*Extracted records*.

====

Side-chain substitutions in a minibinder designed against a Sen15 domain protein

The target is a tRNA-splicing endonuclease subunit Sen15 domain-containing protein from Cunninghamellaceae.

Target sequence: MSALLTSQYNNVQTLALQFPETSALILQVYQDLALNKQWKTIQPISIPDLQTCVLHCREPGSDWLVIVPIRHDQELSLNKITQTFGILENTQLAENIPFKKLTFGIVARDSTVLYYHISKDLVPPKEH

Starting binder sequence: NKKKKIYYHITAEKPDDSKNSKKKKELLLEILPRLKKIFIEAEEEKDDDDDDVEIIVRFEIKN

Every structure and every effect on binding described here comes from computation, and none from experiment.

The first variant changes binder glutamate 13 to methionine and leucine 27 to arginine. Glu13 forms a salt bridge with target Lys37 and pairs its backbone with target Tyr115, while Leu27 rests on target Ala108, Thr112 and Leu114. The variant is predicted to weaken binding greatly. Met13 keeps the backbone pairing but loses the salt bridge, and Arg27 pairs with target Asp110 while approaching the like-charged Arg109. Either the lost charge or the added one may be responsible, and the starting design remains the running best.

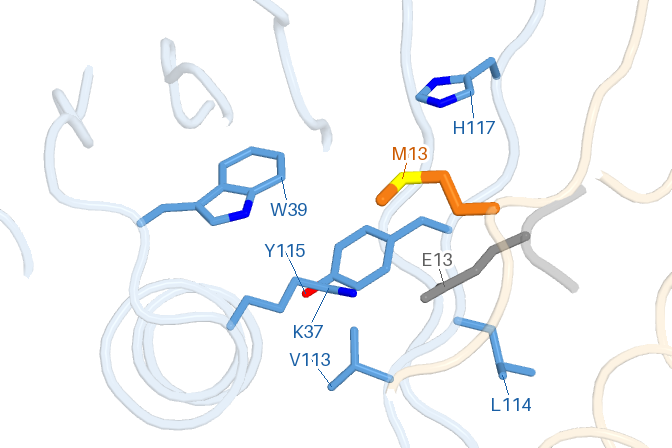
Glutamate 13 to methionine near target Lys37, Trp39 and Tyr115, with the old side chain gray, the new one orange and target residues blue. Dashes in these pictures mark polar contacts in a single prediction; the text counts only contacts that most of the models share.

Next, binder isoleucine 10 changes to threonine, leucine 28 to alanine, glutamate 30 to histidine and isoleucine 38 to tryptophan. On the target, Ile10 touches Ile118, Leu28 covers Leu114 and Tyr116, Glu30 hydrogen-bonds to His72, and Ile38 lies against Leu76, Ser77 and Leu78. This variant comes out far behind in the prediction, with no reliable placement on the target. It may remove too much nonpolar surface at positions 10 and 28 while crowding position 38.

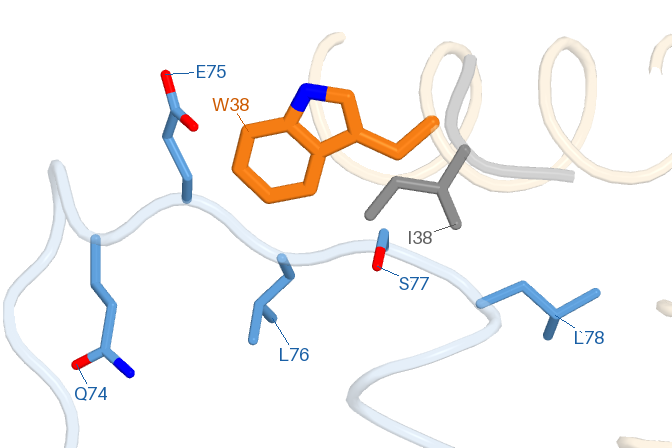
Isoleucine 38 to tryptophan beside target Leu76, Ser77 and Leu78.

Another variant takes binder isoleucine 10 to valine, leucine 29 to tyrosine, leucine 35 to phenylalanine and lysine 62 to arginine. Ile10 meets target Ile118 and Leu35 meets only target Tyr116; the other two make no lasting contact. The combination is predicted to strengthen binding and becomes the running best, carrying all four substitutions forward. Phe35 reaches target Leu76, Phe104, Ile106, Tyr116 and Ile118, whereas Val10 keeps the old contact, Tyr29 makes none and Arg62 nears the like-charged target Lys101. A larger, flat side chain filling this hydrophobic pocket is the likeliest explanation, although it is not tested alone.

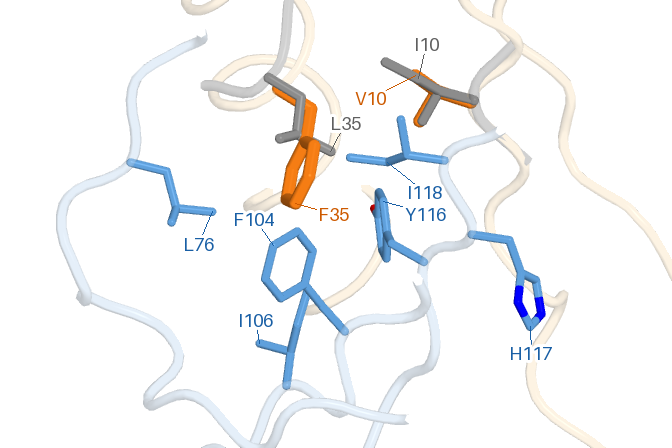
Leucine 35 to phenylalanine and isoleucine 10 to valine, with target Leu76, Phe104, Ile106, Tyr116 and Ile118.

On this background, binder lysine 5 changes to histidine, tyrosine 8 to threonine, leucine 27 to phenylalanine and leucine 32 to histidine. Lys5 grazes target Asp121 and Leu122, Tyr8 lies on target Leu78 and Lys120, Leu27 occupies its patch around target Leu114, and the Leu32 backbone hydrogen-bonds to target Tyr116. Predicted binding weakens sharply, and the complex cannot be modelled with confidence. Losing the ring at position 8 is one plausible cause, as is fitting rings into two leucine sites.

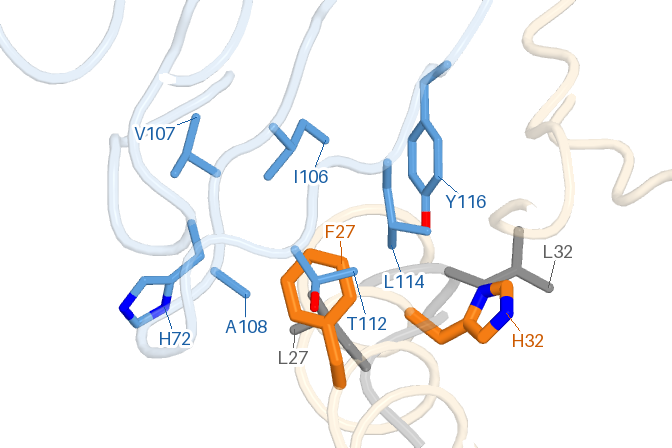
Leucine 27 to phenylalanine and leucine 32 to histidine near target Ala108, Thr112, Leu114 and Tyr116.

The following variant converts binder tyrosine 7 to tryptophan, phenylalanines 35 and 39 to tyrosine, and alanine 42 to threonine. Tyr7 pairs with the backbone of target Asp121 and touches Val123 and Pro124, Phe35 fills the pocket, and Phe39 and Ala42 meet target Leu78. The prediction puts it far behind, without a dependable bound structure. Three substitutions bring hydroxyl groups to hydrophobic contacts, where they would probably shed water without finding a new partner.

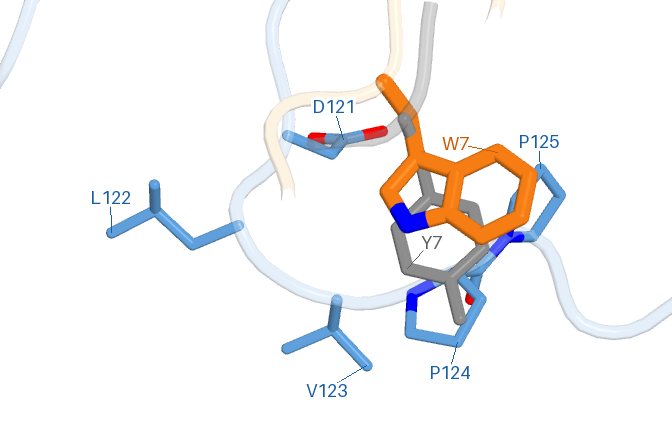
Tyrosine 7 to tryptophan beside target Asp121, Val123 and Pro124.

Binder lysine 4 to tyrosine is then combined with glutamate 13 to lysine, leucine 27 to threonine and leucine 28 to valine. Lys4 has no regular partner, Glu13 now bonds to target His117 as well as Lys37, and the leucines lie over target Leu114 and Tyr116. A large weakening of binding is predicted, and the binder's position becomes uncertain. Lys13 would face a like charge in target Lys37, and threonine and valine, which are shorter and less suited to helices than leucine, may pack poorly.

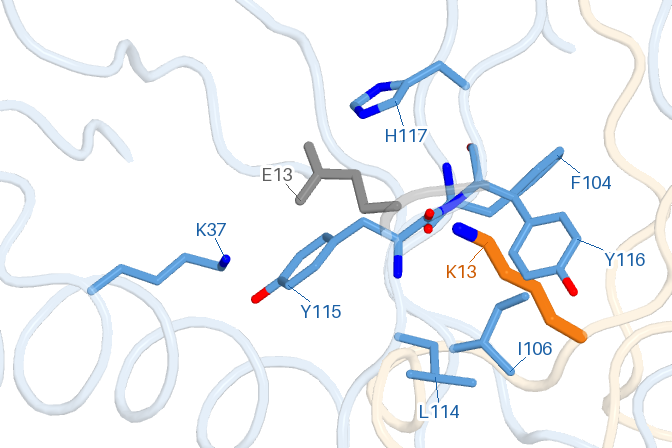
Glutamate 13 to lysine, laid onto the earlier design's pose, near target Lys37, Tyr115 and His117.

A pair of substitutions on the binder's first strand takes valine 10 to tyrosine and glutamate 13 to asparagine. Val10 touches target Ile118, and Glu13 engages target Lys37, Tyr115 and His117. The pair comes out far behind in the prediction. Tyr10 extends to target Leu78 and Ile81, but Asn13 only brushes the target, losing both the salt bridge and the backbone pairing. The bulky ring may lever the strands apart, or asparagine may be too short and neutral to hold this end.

====

*Problem details*. Which lines in the listing above hold the word "hydrophobic"? Show each of them.

*Response to this task*.
Another variant takes binder isoleucine 10 to valine, leucine 29 to tyrosine, leucine 35 to phenylalanine and lysine 62 to arginine. Ile10 meets target Ile118 and Leu35 meets only target Tyr116; the other two make no lasting contact. The combination is predicted to strengthen binding and becomes the running best, carrying all four substitutions forward. Phe35 reaches target Leu76, Phe104, Ile106, Tyr116 and Ile118, whereas Val10 keeps the old contact, Tyr29 makes none and Arg62 nears the like-charged target Lys101. A larger, flat side chain filling this hydrophobic pocket is the likeliest explanation, although it is not tested alone.
The following variant converts binder tyrosine 7 to tryptophan, phenylalanines 35 and 39 to tyrosine, and alanine 42 to threonine. Tyr7 pairs with the backbone of target Asp121 and touches Val123 and Pro124, Phe35 fills the pocket, and Phe39 and Ala42 meet target Leu78. The prediction puts it far behind, without a dependable bound structure. Three substitutions bring hydroxyl groups to hydrophobic contacts, where they would probably shed water without finding a new partner.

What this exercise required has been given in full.